Qui n’a constaté également que les conducteurs mettent de plus en plus souvent leur clignotant de changement de direction lorsque cela leur chante et qu’ils se moquent éperdument des files de circulation qui imposent de tourner, quitte à bloquer tout le monde ?

Tellement familiers à l’observateur qui cherche à voir la réalité en face, ces comportements au volant ne sont rien moins que de l’incivisme : refus des règles, mépris de son voisin. Mais nos experts ès-circulation n’en semblent pas perturbés pour autant. Bien au contraire, ils en rajoutent dans les difficultés à circuler : en rétrécissant à l’extrême les voies, en élargissant exagérément les voies de bus ou en disposant des murets ici ou là ; ou en plaçant des sens interdits d’une façon aberrante, digne du fameux sketch de Raymond Devos, ou encore en permettant aux cyclistes de s’affranchir de la règle commune. A –t-on vraiment mesuré, en termes de confusion et d’effets pervers, l’introduction de facto d’un code de la route à plusieurs vitesses ? Aujourd’hui les cyclistes, demain les deux-roues dans leur ensemble, puis fort logiquement tout conducteur de véhicule écoeuré par une telle discrimination.

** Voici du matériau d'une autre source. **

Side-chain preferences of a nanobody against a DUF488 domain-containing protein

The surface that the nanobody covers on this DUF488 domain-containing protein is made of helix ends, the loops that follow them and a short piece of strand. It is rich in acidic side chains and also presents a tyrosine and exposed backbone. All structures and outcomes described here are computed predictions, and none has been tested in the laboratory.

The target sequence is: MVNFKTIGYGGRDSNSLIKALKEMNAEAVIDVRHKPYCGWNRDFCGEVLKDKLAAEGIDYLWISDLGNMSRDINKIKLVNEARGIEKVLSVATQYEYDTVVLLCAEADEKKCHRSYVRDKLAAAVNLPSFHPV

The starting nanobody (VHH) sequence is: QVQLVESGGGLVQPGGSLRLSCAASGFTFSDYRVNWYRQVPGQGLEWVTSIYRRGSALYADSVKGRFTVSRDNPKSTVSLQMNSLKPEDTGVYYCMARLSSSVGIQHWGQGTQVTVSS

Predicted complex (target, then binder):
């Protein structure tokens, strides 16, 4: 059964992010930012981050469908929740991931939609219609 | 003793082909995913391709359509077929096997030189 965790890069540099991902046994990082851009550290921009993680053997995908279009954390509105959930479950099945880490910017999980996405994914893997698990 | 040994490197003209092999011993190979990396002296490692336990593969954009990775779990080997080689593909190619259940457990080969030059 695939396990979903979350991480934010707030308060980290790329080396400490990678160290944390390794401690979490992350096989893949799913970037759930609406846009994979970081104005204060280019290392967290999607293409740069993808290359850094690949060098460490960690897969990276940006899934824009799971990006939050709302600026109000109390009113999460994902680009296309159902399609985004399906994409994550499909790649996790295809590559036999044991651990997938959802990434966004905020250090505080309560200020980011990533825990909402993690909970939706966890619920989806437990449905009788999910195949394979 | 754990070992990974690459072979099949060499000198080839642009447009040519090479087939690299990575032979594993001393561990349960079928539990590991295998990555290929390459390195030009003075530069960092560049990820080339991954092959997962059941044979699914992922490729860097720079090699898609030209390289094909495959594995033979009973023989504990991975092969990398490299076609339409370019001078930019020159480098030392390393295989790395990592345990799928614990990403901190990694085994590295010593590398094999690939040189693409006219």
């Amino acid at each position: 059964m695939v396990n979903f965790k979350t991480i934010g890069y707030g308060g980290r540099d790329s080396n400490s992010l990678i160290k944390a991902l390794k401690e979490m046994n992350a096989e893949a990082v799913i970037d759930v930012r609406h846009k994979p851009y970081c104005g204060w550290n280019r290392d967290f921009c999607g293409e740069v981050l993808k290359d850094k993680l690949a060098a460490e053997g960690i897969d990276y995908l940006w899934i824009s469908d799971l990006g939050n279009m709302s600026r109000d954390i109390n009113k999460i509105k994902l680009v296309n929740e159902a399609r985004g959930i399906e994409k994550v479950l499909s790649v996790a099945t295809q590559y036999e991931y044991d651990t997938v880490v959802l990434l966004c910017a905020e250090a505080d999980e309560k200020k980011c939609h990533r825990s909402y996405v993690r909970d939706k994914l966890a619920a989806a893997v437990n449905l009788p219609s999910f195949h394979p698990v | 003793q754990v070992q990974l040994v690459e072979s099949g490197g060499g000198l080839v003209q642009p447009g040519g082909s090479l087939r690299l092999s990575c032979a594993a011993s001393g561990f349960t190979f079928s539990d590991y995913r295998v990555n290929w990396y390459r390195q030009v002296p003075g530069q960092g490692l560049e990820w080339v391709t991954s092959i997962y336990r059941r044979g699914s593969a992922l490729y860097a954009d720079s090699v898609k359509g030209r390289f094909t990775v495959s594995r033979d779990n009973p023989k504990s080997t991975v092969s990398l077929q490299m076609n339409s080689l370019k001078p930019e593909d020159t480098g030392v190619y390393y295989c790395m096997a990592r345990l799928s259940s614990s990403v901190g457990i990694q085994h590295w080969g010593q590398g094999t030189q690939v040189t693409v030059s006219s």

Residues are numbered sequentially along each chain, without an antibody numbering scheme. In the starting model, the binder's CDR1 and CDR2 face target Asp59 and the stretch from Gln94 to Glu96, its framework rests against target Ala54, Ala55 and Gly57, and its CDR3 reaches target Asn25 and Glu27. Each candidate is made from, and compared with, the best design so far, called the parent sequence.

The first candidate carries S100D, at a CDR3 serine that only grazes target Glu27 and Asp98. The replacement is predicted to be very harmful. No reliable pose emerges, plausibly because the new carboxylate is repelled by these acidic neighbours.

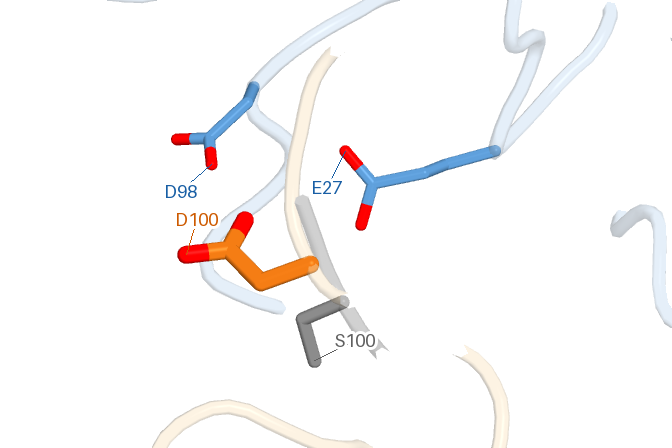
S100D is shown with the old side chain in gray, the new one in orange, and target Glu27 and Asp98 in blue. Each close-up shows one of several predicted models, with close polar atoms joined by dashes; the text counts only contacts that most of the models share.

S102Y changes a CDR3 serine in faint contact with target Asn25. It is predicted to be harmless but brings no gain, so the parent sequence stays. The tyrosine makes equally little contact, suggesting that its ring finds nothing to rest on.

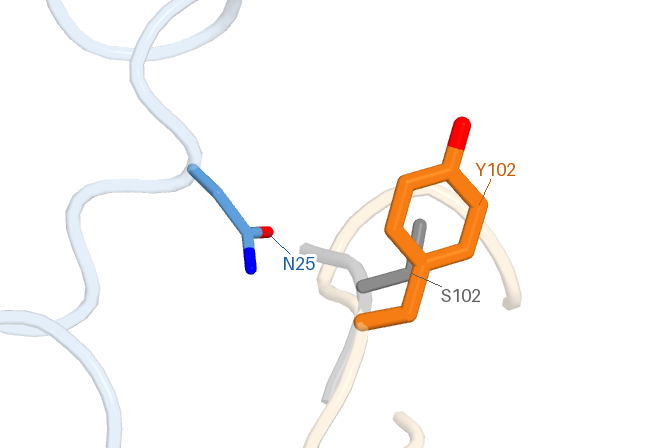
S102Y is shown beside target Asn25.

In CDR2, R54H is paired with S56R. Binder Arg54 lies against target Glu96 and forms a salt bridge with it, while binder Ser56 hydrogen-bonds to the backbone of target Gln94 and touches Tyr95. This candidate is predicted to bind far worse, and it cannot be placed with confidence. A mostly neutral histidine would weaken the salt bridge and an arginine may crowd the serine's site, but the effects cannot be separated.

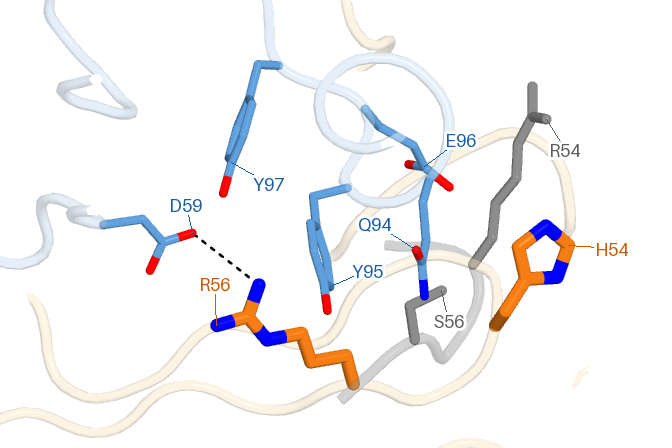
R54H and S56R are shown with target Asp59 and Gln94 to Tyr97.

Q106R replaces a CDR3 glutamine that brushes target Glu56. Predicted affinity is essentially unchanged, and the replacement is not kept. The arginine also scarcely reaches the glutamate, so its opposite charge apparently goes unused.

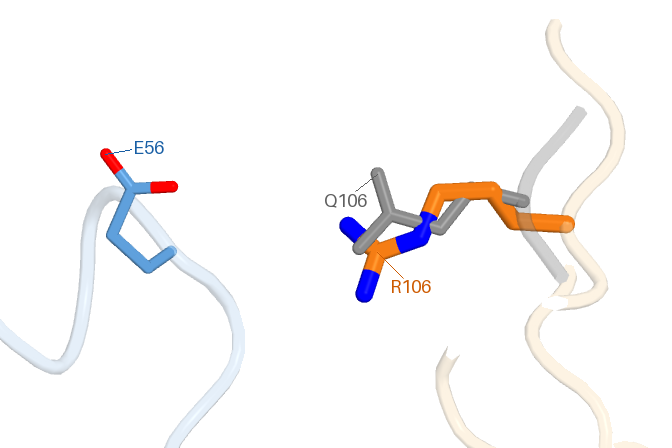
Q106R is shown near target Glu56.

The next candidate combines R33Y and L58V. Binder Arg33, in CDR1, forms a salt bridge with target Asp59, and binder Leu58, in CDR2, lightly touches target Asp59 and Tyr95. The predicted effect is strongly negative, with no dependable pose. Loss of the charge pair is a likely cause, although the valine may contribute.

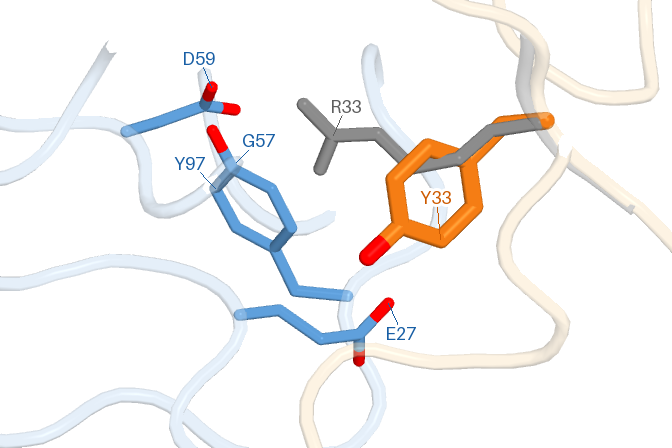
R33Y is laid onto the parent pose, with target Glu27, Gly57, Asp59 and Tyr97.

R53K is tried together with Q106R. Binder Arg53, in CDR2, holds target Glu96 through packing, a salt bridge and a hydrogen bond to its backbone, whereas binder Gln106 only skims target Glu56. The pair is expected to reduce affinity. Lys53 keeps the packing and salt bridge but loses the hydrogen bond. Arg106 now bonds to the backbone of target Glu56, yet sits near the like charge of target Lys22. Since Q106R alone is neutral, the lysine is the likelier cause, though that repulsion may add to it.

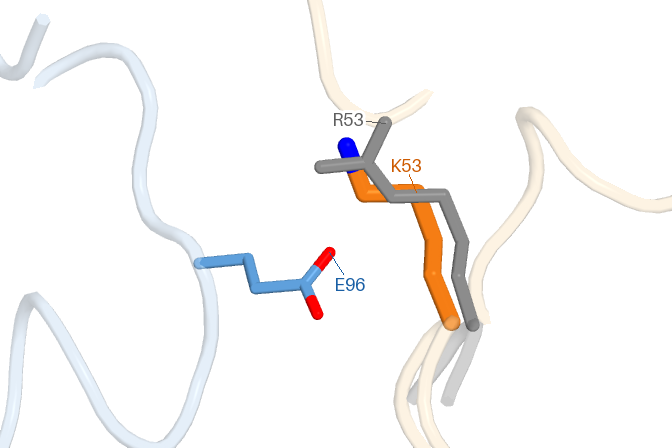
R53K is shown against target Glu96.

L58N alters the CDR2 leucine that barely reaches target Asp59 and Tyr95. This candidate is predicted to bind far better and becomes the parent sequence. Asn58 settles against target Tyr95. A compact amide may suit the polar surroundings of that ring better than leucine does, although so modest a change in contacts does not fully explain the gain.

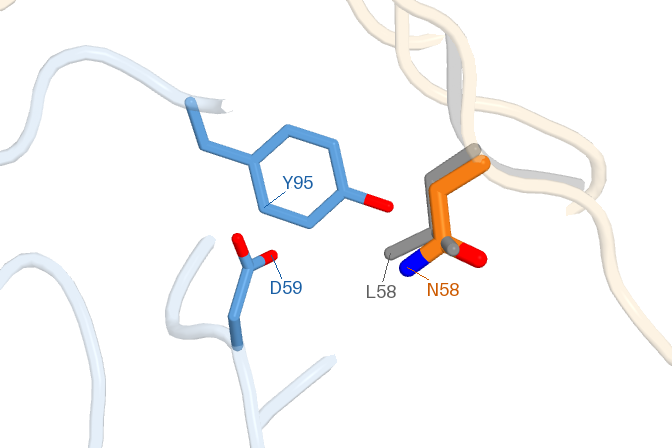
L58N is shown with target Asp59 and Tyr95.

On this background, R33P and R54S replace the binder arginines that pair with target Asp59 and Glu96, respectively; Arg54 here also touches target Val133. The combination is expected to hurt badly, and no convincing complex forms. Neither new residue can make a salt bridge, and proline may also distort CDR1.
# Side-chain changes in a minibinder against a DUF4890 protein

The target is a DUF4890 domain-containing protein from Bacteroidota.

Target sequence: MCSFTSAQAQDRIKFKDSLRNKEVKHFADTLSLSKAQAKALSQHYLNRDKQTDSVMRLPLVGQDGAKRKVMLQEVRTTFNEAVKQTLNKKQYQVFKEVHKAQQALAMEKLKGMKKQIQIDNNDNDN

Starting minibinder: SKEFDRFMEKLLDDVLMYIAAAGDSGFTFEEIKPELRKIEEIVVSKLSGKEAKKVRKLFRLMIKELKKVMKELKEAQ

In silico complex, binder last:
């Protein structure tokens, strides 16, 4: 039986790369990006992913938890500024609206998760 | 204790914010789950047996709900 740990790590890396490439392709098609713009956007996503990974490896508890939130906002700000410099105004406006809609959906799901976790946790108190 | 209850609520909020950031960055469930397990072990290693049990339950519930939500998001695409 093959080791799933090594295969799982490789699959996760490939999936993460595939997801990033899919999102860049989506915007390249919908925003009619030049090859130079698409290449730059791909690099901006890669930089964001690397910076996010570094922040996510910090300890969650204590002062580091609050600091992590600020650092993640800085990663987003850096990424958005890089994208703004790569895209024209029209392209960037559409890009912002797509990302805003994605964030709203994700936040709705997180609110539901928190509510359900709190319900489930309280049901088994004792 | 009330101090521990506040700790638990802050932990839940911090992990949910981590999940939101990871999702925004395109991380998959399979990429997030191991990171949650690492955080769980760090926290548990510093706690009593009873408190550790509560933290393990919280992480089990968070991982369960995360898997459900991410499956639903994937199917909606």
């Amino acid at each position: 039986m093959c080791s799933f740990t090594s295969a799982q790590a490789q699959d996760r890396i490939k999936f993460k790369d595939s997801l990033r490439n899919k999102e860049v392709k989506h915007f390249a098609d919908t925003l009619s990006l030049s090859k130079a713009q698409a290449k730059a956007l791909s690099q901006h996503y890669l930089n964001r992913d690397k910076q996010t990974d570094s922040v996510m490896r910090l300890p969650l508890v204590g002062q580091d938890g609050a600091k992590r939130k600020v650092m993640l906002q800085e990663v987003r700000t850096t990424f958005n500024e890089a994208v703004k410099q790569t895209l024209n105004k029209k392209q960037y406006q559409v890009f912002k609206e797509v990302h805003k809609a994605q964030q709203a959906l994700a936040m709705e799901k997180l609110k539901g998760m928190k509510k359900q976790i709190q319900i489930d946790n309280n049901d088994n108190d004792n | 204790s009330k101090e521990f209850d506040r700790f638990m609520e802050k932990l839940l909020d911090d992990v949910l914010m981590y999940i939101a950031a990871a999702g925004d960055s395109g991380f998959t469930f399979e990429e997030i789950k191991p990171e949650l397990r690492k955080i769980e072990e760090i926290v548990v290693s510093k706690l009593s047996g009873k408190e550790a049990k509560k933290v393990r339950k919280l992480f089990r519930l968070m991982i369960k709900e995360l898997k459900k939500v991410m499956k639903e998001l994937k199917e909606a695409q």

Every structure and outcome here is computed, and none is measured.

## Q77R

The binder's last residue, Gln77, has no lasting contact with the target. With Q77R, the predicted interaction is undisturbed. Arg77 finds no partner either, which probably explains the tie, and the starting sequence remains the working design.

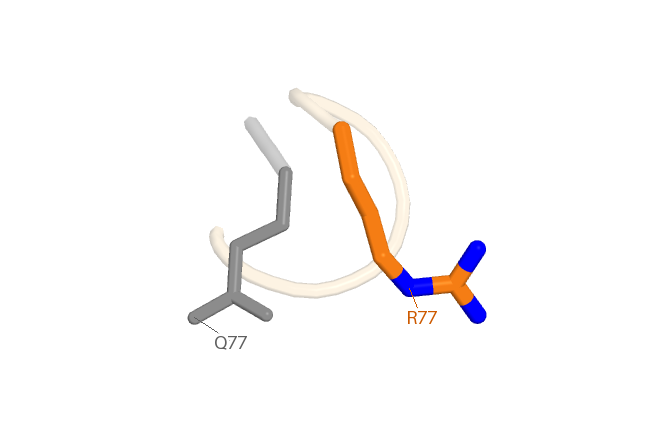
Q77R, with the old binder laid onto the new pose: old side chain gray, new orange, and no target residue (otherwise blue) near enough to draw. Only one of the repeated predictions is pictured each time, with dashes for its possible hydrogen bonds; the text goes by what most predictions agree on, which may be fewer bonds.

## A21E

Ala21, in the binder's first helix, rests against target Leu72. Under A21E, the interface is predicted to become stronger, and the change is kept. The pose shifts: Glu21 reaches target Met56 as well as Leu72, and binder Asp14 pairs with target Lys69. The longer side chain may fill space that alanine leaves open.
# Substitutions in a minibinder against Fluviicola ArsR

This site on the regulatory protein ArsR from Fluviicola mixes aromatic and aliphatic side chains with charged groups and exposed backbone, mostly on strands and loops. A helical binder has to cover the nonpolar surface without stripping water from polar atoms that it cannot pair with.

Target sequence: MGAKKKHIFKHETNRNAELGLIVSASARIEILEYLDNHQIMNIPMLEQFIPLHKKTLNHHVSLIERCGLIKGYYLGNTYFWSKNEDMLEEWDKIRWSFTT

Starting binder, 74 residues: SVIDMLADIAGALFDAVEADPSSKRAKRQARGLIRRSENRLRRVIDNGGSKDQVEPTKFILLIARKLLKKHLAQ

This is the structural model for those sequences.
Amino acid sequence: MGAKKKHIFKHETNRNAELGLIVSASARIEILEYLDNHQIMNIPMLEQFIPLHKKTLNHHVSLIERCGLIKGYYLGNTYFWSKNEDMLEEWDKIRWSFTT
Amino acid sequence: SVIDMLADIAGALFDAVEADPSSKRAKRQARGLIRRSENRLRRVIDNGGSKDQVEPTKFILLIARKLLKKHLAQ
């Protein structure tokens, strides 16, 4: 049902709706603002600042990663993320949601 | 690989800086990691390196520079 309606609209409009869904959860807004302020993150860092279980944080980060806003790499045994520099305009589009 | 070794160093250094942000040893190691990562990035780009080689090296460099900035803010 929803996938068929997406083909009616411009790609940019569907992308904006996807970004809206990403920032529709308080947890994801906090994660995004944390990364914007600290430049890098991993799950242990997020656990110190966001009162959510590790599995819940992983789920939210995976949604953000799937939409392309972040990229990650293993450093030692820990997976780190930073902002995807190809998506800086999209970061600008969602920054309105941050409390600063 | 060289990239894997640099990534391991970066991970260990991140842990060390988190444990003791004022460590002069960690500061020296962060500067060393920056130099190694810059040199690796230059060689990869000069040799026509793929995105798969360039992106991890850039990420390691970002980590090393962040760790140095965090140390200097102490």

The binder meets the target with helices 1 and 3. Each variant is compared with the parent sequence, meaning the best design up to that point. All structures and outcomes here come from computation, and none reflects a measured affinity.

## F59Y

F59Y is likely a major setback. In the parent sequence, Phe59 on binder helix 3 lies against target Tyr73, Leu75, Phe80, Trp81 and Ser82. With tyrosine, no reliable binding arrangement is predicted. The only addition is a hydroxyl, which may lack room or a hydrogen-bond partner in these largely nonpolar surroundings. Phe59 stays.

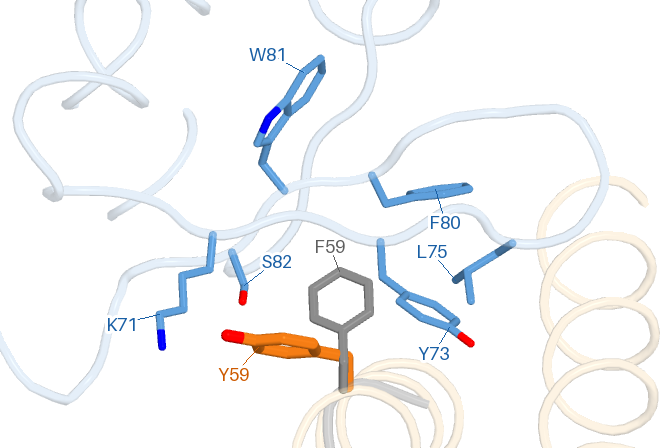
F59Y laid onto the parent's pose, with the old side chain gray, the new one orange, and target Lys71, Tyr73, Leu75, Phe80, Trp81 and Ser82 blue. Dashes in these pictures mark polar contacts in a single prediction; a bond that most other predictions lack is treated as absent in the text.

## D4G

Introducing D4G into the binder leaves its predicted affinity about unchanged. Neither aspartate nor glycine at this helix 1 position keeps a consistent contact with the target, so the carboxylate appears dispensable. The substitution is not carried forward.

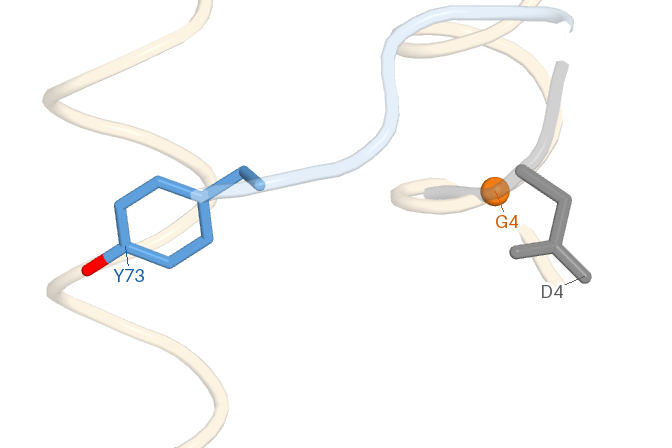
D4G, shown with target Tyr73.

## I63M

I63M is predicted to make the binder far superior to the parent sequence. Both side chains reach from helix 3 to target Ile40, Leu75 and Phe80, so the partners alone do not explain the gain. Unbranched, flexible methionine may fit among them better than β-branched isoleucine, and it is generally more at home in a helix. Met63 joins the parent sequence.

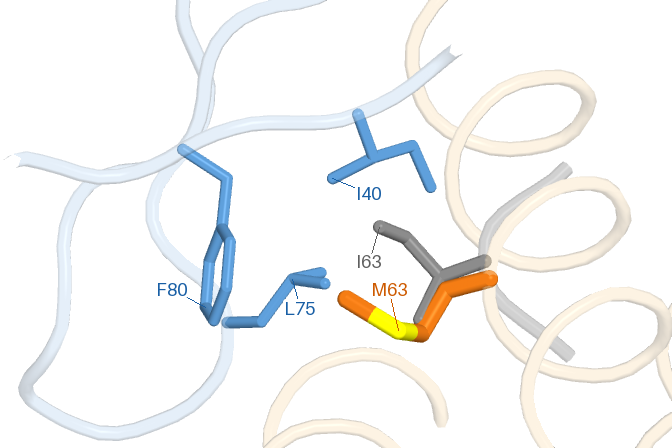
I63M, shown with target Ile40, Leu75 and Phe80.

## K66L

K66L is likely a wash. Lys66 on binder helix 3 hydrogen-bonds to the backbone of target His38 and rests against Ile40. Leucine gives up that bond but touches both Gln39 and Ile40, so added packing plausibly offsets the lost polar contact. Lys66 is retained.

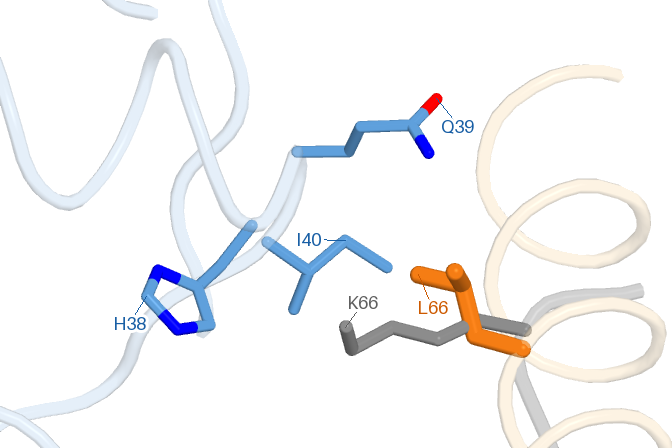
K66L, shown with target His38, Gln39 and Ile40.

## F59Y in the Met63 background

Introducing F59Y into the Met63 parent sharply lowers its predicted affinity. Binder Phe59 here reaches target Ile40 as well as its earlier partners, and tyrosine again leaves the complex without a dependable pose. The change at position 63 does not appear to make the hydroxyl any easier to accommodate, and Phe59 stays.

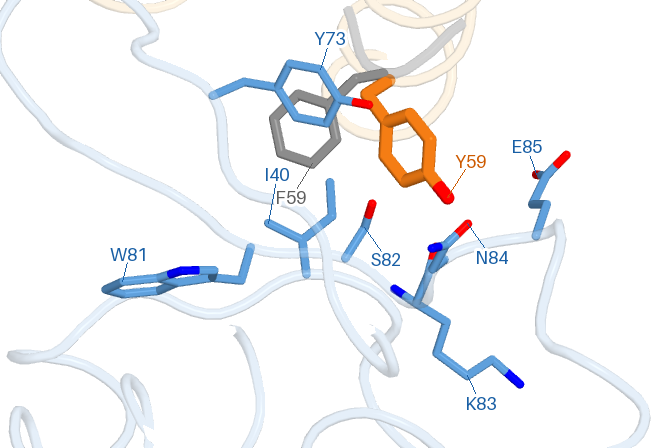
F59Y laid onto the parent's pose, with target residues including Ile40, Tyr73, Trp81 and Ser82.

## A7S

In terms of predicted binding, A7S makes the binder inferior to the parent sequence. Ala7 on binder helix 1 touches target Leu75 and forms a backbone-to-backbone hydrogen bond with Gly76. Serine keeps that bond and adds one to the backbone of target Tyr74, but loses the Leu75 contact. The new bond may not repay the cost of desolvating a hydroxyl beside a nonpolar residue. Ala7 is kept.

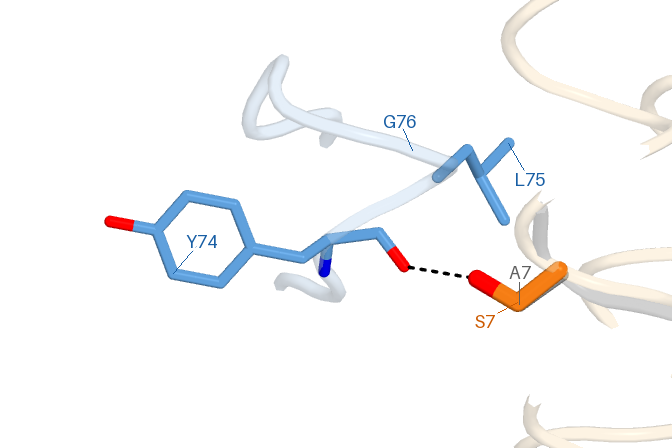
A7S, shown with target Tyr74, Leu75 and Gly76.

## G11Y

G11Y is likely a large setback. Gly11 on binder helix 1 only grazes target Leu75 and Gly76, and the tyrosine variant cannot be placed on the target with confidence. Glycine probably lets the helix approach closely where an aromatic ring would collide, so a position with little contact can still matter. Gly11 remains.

Ce sont bel et bien les pouvoirs publics qui, au fil de leurs mesures stupéfiantes, ont aggravé la confusion et créé la chienlit dans nos cités. Au nom d’une idéologie ou d’un politiquement correct, certes, mais surtout en résultat d’une analyse parfaitement abstraite ou soi-disant statistique de la situation.

Je me disais étonné par une telle confusion mais je n’en suis pas pour autant surpris. S’en prendre de front à l’incivisme aussi périlleux qu’abstrait aux yeux de nos administrateurs. La réponse à la vitesse – les radars – a du moins le mérite de la clarté. En revanche, comment lutter contre l’incivisme qui est un phénomène beaucoup plus global que la circulation automobile ?

Sans doute y a-t-il là matière à réflexion. Mais il faut bien le comprendre : s’en dispenser rendra forcément aléatoire voire dérisoire les diverses mesures de régulation. La dernière en date est ce projet d’autoriser bus, taxis et véhicules de covoiturage à emprunter la bande d’arrêt d’urgence autour des grandes villes. Songer à décongestionner l’entrée des agglomérations est bien mais ne pas multiplier les mesures délibérées de blocage de la circulation est encore mieux.